The Way Forward: The Key Role Of The NIH
So how can we move forward to enable a more nimble and effective diagnostic, treatment, and approval process? Here is where the National Institutes of Health must play a leading role. With a budget of over $30 billion (compared to the FDA’s budget of about $4 billion), the NIH must step forward and offer itself as a “neutral ground” of pure objective research (whereas the FDA is often caught up in controversies and accusations that it’s too cozy with drug companies). The NIH should collaborate with drug and biotech companies to establish core standards for evaluating and validating new CTC diagnostics. Once these standards are established, the FDA can then enforce them.
By working closely with industry and academic experts to set basic, common standards for CTC tests on a cancer-by-cancer basis, the NIH could empower a wave of cancer diagnostic innovation. Improved diagnostics would also further the NIH’s mission by helping translate discoveries in basic cancer biology into real-world treatments faster than is currently possible.

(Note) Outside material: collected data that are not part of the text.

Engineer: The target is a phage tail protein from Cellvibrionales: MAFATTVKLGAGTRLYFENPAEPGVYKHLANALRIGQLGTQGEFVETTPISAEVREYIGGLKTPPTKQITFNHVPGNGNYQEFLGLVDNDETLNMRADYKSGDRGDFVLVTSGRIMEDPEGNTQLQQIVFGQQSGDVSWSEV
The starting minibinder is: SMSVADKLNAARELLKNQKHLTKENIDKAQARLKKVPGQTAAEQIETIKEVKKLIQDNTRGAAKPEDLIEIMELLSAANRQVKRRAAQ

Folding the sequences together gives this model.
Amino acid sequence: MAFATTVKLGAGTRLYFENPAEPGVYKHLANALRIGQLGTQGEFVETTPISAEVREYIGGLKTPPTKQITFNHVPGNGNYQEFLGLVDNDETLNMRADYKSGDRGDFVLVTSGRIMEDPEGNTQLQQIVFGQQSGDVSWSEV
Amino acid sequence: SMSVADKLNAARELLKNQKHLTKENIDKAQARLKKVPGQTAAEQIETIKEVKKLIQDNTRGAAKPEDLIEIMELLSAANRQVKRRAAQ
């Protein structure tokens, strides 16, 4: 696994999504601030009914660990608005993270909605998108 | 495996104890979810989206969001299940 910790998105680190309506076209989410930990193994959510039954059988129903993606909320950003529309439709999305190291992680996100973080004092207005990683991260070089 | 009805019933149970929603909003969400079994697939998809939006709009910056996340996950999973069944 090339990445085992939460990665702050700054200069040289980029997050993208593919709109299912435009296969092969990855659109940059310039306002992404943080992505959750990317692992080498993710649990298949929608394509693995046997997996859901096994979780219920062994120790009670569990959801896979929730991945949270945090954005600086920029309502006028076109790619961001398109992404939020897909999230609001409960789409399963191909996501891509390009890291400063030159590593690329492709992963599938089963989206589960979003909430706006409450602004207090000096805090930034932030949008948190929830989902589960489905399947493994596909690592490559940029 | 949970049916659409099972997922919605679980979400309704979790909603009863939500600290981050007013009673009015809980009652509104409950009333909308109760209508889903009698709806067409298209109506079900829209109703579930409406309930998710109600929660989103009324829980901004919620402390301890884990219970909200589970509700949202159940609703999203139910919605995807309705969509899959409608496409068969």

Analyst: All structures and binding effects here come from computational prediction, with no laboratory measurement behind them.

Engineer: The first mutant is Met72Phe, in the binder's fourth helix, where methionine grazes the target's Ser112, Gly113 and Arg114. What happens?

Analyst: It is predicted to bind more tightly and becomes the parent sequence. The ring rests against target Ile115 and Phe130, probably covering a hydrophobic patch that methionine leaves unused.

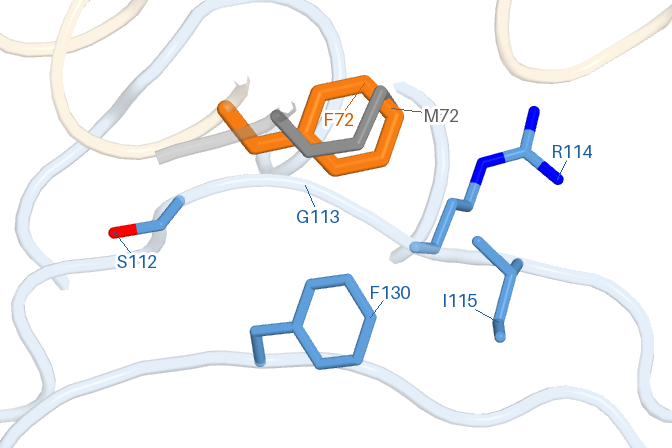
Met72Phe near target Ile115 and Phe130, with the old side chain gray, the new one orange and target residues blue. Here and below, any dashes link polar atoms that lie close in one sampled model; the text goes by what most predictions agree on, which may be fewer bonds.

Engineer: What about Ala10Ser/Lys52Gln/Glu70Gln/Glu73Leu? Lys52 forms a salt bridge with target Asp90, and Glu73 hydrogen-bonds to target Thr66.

Cancer treatment is poised for the same burst of innovation that revolutionized the treatment of HIV/AIDS—where the development of blood tests that accurately measured the amount of the HIV virus circulating in patients’ blood led to rapid drug development in the field. Today, AIDS is a serious but manageable chronic illness with a robust pipeline of powerful drugs whose effectiveness is monitored using a relatively simple blood test. We have a chance to get to a similar place with many cancers, but only if the institutions governing drug development in the U.S. catch up with the science that has already helped so many patients stricken with this dread disease.